Vienna art, design, and architecture biennale

Anab Jain very kind­ly asked me to con­tribute a short piece to the pro­gramme for the Vien­na art, design, and archi­tec­ture bien­nale.

With the motto:
“Robots. Work. Our Future”

… the Bien­nale sets the devel­op­ments in robot­ics and AI against the future of work and labour. I’ve used this as an invi­ta­tion to con­sid­er two ‘modes’ of capability:

When it comes to judg­ing the capac­i­ties of humans and non­hu­mans, we are drawn to two modes of exis­tence.

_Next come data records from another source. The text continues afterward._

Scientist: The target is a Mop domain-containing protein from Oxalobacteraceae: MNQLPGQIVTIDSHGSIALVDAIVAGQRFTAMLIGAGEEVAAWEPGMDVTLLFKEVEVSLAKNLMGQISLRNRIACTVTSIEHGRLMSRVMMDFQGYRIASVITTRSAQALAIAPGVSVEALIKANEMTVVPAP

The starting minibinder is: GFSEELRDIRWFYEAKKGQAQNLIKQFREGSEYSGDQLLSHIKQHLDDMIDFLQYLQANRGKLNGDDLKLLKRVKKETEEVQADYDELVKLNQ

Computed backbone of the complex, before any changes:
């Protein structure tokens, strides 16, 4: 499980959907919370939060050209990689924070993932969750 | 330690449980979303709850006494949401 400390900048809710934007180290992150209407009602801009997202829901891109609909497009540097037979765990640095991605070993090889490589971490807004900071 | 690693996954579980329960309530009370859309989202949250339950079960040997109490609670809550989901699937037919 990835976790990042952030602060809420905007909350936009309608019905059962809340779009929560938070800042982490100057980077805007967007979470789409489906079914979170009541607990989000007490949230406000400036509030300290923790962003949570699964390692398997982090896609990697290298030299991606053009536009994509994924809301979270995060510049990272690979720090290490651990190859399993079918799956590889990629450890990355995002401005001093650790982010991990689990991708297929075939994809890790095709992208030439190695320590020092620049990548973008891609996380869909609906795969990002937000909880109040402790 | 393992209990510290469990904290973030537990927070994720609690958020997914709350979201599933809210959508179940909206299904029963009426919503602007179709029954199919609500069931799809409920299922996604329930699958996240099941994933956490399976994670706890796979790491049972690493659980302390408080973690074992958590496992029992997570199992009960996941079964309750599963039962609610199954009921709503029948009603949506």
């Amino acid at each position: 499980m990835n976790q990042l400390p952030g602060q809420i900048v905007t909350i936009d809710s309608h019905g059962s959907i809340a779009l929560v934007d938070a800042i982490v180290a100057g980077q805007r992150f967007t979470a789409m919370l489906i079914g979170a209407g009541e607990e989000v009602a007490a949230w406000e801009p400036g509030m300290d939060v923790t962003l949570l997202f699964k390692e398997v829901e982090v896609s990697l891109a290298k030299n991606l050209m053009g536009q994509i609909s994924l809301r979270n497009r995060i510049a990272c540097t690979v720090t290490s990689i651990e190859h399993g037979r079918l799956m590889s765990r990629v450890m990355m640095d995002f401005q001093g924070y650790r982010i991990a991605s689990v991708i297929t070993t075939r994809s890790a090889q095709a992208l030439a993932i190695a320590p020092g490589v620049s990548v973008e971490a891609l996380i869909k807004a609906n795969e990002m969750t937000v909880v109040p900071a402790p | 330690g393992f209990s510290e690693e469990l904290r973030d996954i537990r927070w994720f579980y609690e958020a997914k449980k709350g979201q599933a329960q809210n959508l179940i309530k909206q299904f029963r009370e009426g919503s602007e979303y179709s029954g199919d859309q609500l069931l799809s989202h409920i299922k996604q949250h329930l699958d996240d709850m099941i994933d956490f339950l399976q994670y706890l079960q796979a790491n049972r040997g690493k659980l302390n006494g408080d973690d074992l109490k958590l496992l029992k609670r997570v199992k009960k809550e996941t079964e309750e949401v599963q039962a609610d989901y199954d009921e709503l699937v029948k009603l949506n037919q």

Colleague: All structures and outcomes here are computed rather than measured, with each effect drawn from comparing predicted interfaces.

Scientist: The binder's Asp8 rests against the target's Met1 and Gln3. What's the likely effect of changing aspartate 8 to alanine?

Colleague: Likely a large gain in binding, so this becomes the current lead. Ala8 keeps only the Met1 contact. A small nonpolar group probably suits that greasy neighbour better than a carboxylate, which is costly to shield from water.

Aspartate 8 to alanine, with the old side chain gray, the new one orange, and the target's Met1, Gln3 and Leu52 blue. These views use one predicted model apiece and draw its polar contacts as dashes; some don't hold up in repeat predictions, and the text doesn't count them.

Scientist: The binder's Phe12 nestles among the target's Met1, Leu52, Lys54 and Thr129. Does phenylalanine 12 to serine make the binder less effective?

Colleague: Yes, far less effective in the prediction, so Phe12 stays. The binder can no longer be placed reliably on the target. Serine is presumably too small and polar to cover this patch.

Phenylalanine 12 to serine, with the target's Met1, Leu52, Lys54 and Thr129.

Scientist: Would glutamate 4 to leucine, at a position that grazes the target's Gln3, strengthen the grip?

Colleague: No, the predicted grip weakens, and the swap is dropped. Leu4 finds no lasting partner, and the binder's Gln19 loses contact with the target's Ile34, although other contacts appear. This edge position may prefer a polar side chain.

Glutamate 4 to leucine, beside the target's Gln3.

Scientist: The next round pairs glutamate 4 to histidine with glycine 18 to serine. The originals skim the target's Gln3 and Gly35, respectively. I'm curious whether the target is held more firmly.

In one mode, we are com­pelled to see capa­bil­i­ty as resid­ing with­in an actor, as an intrin­sic qual­i­ty of their being. A favourite deter­mi­nant is the brain-weight to body-weight ratio; anoth­er is genet­ic pre­dis­po­si­tion. We have devised all man­ner of tests to iso­late human and non­hu­man capac­i­ties: IQ tests, rats mazes and Tur­ing tests among them. Nat­u­ral­ly, humans come out on top using most counts.
In the sec­ond mode, we observe actors excel in their achieve­ments. We allow our­selves to be sur­prised and delight­ed by exhi­bi­tions of capac­i­ty that exceed our expec­ta­tions (and that con­tra­vene the first mode in so many ways). To find evi­dence of this mode, one need only turn to that vast repos­i­to­ry of record and obser­va­tion, YouTube, and wit­ness the view­ing num­bers for titles like “species [x] and species [y] play­ing togeth­er”, “species [x] and species [y] unlike­ly friends”, and so on. As these titles sug­gest, capa­bil­i­ty is often recog­nised here as accom­plished with others—with oth­er objects, oth­er actors, oth­er critters.
Spec­u­lat­ing on human capacities—on what humans might be capa­ble of and how they might work in the future—I find myself ask­ing, as the ani­mal stud­ies schol­ar Vin­ciane Despret does, which of these modes is ‘more inter­est­ing’ and which ‘makes more inter­est­ing’. Which of these modes invites us to spec­u­late on new fab­u­la­tions of actors of all kinds, of actors becom­ing-with each oth­er, of becom­ing oth­er-than-human­ly-capa­ble, of becom­ing more capable?
I am tak­en by the mode that views capa­bil­i­ty as col­lec­tive­ly achieved and that invites those con­di­tions that enlarge capac­i­ties through on-going inter­min­glings. The future of work, through this mode, will be dic­tat­ed not by the lim­its of being human, but by how we might best attune our­selves with oth­ers, how we might become more capa­ble together.